*** SUPPLIED MATERIAL Section Begins ***
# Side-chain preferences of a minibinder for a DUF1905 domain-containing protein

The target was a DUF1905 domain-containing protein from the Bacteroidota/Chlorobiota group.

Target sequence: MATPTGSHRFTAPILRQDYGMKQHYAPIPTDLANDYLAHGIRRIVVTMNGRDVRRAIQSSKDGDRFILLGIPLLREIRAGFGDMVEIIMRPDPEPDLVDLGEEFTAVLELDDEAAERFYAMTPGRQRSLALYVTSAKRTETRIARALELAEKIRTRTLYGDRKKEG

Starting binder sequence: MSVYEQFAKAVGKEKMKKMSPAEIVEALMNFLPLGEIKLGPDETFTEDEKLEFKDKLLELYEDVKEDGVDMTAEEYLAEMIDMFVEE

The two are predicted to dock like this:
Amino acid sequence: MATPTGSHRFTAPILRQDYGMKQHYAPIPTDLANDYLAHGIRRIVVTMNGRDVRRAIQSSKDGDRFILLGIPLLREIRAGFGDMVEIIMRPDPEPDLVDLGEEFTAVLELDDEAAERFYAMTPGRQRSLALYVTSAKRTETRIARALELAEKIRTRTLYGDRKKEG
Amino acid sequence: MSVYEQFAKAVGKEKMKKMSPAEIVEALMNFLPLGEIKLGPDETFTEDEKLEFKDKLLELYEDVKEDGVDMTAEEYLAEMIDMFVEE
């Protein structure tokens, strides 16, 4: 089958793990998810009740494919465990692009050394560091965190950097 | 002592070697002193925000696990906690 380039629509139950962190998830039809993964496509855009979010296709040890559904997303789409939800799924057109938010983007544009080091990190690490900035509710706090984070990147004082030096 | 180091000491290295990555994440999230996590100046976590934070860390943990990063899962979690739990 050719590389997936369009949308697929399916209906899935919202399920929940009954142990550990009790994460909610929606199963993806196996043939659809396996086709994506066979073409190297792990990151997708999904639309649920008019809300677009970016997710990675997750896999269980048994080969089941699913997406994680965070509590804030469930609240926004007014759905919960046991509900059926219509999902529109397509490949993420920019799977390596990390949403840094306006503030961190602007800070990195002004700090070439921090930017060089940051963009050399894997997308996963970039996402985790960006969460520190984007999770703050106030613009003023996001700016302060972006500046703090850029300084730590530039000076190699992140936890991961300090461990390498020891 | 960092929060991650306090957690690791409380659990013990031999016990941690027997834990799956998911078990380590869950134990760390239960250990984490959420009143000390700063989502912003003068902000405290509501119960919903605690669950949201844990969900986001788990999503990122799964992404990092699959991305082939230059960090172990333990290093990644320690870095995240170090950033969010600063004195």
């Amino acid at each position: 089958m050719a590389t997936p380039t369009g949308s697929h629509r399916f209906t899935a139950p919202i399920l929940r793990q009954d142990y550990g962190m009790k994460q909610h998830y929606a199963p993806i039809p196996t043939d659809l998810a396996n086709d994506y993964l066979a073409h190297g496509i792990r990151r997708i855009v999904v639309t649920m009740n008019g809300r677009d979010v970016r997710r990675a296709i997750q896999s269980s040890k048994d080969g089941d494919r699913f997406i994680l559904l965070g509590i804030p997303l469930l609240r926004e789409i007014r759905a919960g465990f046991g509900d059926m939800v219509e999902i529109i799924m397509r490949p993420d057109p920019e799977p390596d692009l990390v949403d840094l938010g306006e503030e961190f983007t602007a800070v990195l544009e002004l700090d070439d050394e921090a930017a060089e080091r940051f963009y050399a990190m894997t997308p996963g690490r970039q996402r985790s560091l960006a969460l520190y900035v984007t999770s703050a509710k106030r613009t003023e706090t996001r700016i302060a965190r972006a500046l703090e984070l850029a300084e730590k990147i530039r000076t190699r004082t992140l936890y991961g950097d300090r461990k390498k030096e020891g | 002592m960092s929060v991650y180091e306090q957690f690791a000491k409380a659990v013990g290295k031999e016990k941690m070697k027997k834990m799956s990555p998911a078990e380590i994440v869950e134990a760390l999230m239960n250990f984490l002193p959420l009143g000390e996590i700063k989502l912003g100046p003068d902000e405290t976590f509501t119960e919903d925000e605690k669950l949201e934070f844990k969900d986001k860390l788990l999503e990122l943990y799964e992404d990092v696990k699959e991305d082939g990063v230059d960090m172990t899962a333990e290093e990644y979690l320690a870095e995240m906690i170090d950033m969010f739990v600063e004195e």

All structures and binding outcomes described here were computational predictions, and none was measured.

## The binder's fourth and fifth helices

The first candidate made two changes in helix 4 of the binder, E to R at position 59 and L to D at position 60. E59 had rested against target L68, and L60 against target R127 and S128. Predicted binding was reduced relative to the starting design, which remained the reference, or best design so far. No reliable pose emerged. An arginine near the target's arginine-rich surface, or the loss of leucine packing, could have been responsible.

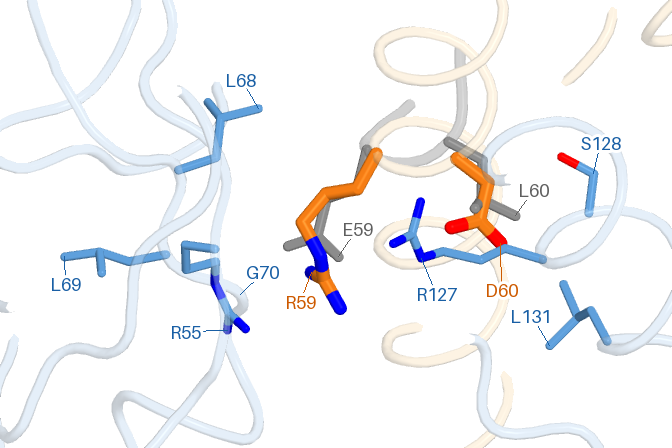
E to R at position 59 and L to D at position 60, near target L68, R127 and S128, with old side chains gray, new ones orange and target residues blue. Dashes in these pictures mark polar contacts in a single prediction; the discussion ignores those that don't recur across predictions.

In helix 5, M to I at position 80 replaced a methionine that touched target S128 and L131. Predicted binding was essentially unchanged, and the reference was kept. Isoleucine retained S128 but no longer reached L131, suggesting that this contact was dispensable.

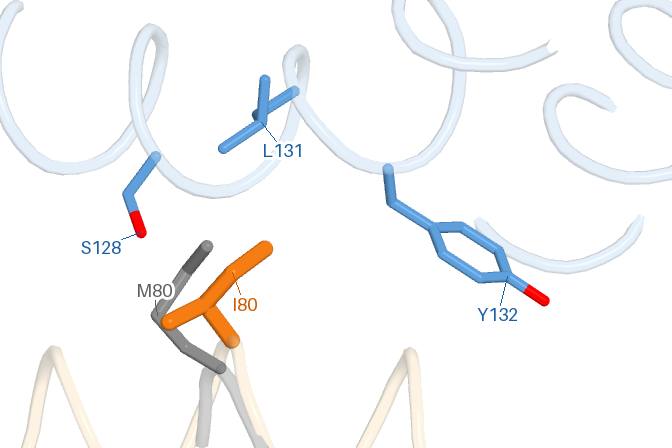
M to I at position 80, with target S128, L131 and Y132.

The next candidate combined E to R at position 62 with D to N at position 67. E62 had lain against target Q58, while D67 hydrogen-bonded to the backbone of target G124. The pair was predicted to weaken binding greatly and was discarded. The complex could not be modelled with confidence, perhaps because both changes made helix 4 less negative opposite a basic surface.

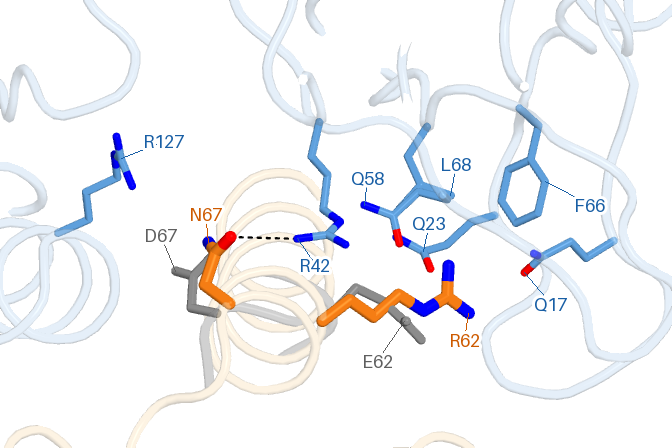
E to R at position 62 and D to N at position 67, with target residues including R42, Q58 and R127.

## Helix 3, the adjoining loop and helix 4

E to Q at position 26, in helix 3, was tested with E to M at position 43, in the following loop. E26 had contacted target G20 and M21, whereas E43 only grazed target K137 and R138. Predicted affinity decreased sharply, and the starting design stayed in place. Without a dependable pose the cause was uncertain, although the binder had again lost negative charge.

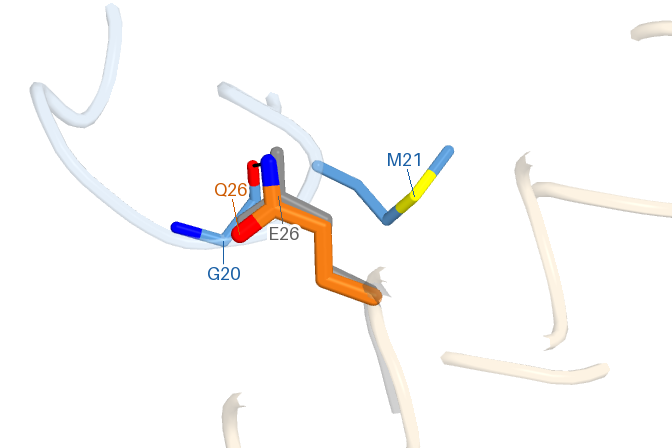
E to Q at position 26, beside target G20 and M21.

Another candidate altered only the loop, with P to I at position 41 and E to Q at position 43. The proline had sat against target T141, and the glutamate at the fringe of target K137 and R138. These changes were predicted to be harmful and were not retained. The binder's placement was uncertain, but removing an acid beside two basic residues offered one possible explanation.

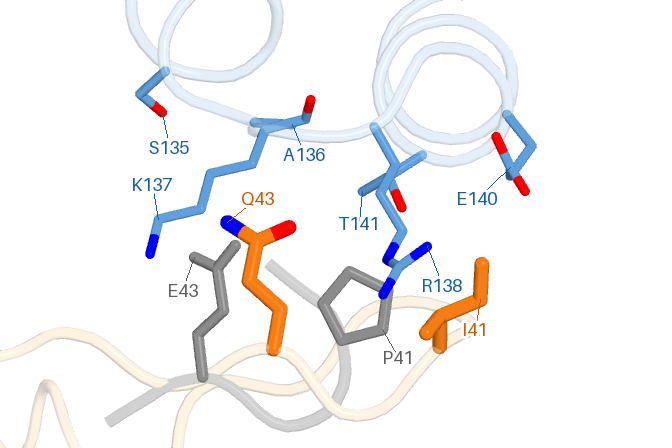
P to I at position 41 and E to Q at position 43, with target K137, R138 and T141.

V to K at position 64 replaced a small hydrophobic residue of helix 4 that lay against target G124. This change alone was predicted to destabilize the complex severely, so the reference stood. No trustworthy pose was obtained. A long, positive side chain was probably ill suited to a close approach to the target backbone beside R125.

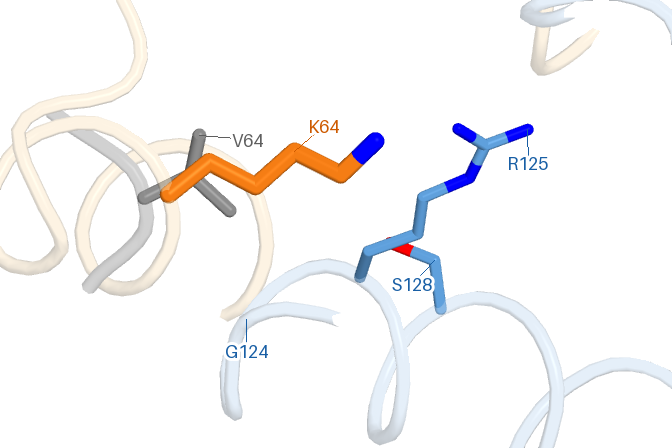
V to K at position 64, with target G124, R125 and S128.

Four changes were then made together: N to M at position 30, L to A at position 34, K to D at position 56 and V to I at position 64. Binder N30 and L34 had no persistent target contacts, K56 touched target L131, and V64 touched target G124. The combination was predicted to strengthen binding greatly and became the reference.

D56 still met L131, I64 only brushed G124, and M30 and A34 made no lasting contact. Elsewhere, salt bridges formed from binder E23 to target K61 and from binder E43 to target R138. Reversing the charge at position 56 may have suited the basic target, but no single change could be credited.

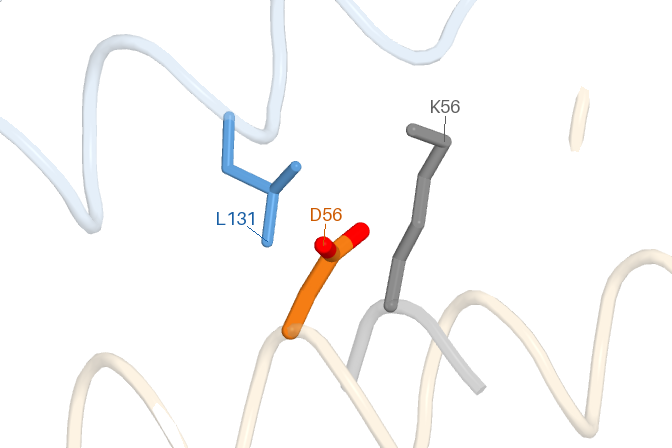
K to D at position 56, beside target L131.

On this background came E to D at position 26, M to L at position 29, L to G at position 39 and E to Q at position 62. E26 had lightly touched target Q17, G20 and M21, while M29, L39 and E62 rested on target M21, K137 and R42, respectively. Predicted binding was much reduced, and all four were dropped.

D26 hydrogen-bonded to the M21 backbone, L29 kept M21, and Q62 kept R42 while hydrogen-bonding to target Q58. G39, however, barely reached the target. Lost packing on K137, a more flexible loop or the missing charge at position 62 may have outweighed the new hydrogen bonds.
*** SUPPLIED MATERIAL Section Ends ***
DESCRIPTION OF THE TASK: Each line above must be set down exactly, though no picture should be carried over.

TASK SOLUTION:
# Side-chain preferences of a minibinder for a DUF1905 domain-containing protein

The target was a DUF1905 domain-containing protein from the Bacteroidota/Chlorobiota group.

Target sequence: MATPTGSHRFTAPILRQDYGMKQHYAPIPTDLANDYLAHGIRRIVVTMNGRDVRRAIQSSKDGDRFILLGIPLLREIRAGFGDMVEIIMRPDPEPDLVDLGEEFTAVLELDDEAAERFYAMTPGRQRSLALYVTSAKRTETRIARALELAEKIRTRTLYGDRKKEG

Starting binder sequence: MSVYEQFAKAVGKEKMKKMSPAEIVEALMNFLPLGEIKLGPDETFTEDEKLEFKDKLLELYEDVKEDGVDMTAEEYLAEMIDMFVEE

The two are predicted to dock like this:
Amino acid sequence: MATPTGSHRFTAPILRQDYGMKQHYAPIPTDLANDYLAHGIRRIVVTMNGRDVRRAIQSSKDGDRFILLGIPLLREIRAGFGDMVEIIMRPDPEPDLVDLGEEFTAVLELDDEAAERFYAMTPGRQRSLALYVTSAKRTETRIARALELAEKIRTRTLYGDRKKEG
Amino acid sequence: MSVYEQFAKAVGKEKMKKMSPAEIVEALMNFLPLGEIKLGPDETFTEDEKLEFKDKLLELYEDVKEDGVDMTAEEYLAEMIDMFVEE
């Protein structure tokens, strides 16, 4: 089958793990998810009740494919465990692009050394560091965190950097 | 002592070697002193925000696990906690 380039629509139950962190998830039809993964496509855009979010296709040890559904997303789409939800799924057109938010983007544009080091990190690490900035509710706090984070990147004082030096 | 180091000491290295990555994440999230996590100046976590934070860390943990990063899962979690739990 050719590389997936369009949308697929399916209906899935919202399920929940009954142990550990009790994460909610929606199963993806196996043939659809396996086709994506066979073409190297792990990151997708999904639309649920008019809300677009970016997710990675997750896999269980048994080969089941699913997406994680965070509590804030469930609240926004007014759905919960046991509900059926219509999902529109397509490949993420920019799977390596990390949403840094306006503030961190602007800070990195002004700090070439921090930017060089940051963009050399894997997308996963970039996402985790960006969460520190984007999770703050106030613009003023996001700016302060972006500046703090850029300084730590530039000076190699992140936890991961300090461990390498020891 | 960092929060991650306090957690690791409380659990013990031999016990941690027997834990799956998911078990380590869950134990760390239960250990984490959420009143000390700063989502912003003068902000405290509501119960919903605690669950949201844990969900986001788990999503990122799964992404990092699959991305082939230059960090172990333990290093990644320690870095995240170090950033969010600063004195």
């Amino acid at each position: 089958m050719a590389t997936p380039t369009g949308s697929h629509r399916f209906t899935a139950p919202i399920l929940r793990q009954d142990y550990g962190m009790k994460q909610h998830y929606a199963p993806i039809p196996t043939d659809l998810a396996n086709d994506y993964l066979a073409h190297g496509i792990r990151r997708i855009v999904v639309t649920m009740n008019g809300r677009d979010v970016r997710r990675a296709i997750q896999s269980s040890k048994d080969g089941d494919r699913f997406i994680l559904l965070g509590i804030p997303l469930l609240r926004e789409i007014r759905a919960g465990f046991g509900d059926m939800v219509e999902i529109i799924m397509r490949p993420d057109p920019e799977p390596d692009l990390v949403d840094l938010g306006e503030e961190f983007t602007a800070v990195l544009e002004l700090d070439d050394e921090a930017a060089e080091r940051f963009y050399a990190m894997t997308p996963g690490r970039q996402r985790s560091l960006a969460l520190y900035v984007t999770s703050a509710k106030r613009t003023e706090t996001r700016i302060a965190r972006a500046l703090e984070l850029a300084e730590k990147i530039r000076t190699r004082t992140l936890y991961g950097d300090r461990k390498k030096e020891g | 002592m960092s929060v991650y180091e306090q957690f690791a000491k409380a659990v013990g290295k031999e016990k941690m070697k027997k834990m799956s990555p998911a078990e380590i994440v869950e134990a760390l999230m239960n250990f984490l002193p959420l009143g000390e996590i700063k989502l912003g100046p003068d902000e405290t976590f509501t119960e919903d925000e605690k669950l949201e934070f844990k969900d986001k860390l788990l999503e990122l943990y799964e992404d990092v696990k699959e991305d082939g990063v230059d960090m172990t899962a333990e290093e990644y979690l320690a870095e995240m906690i170090d950033m969010f739990v600063e004195e």

All structures and binding outcomes described here were computational predictions, and none was measured.

## The binder's fourth and fifth helices

The first candidate made two changes in helix 4 of the binder, E to R at position 59 and L to D at position 60. E59 had rested against target L68, and L60 against target R127 and S128. Predicted binding was reduced relative to the starting design, which remained the reference, or best design so far. No reliable pose emerged. An arginine near the target's arginine-rich surface, or the loss of leucine packing, could have been responsible.

E to R at position 59 and L to D at position 60, near target L68, R127 and S128, with old side chains gray, new ones orange and target residues blue. Dashes in these pictures mark polar contacts in a single prediction; the discussion ignores those that don't recur across predictions.

In helix 5, M to I at position 80 replaced a methionine that touched target S128 and L131. Predicted binding was essentially unchanged, and the reference was kept. Isoleucine retained S128 but no longer reached L131, suggesting that this contact was dispensable.

M to I at position 80, with target S128, L131 and Y132.

The next candidate combined E to R at position 62 with D to N at position 67. E62 had lain against target Q58, while D67 hydrogen-bonded to the backbone of target G124. The pair was predicted to weaken binding greatly and was discarded. The complex could not be modelled with confidence, perhaps because both changes made helix 4 less negative opposite a basic surface.

E to R at position 62 and D to N at position 67, with target residues including R42, Q58 and R127.

## Helix 3, the adjoining loop and helix 4

E to Q at position 26, in helix 3, was tested with E to M at position 43, in the following loop. E26 had contacted target G20 and M21, whereas E43 only grazed target K137 and R138. Predicted affinity decreased sharply, and the starting design stayed in place. Without a dependable pose the cause was uncertain, although the binder had again lost negative charge.

E to Q at position 26, beside target G20 and M21.

Another candidate altered only the loop, with P to I at position 41 and E to Q at position 43. The proline had sat against target T141, and the glutamate at the fringe of target K137 and R138. These changes were predicted to be harmful and were not retained. The binder's placement was uncertain, but removing an acid beside two basic residues offered one possible explanation.

P to I at position 41 and E to Q at position 43, with target K137, R138 and T141.

V to K at position 64 replaced a small hydrophobic residue of helix 4 that lay against target G124. This change alone was predicted to destabilize the complex severely, so the reference stood. No trustworthy pose was obtained. A long, positive side chain was probably ill suited to a close approach to the target backbone beside R125.

V to K at position 64, with target G124, R125 and S128.

Four changes were then made together: N to M at position 30, L to A at position 34, K to D at position 56 and V to I at position 64. Binder N30 and L34 had no persistent target contacts, K56 touched target L131, and V64 touched target G124. The combination was predicted to strengthen binding greatly and became the reference.

D56 still met L131, I64 only brushed G124, and M30 and A34 made no lasting contact. Elsewhere, salt bridges formed from binder E23 to target K61 and from binder E43 to target R138. Reversing the charge at position 56 may have suited the basic target, but no single change could be credited.

K to D at position 56, beside target L131.

On this background came E to D at position 26, M to L at position 29, L to G at position 39 and E to Q at position 62. E26 had lightly touched target Q17, G20 and M21, while M29, L39 and E62 rested on target M21, K137 and R42, respectively. Predicted binding was much reduced, and all four were dropped.

D26 hydrogen-bonded to the M21 backbone, L29 kept M21, and Q62 kept R42 while hydrogen-bonding to target Q58. G39, however, barely reached the target. Lost packing on K137, a more flexible loop or the missing charge at position 62 may have outweighed the new hydrogen bonds.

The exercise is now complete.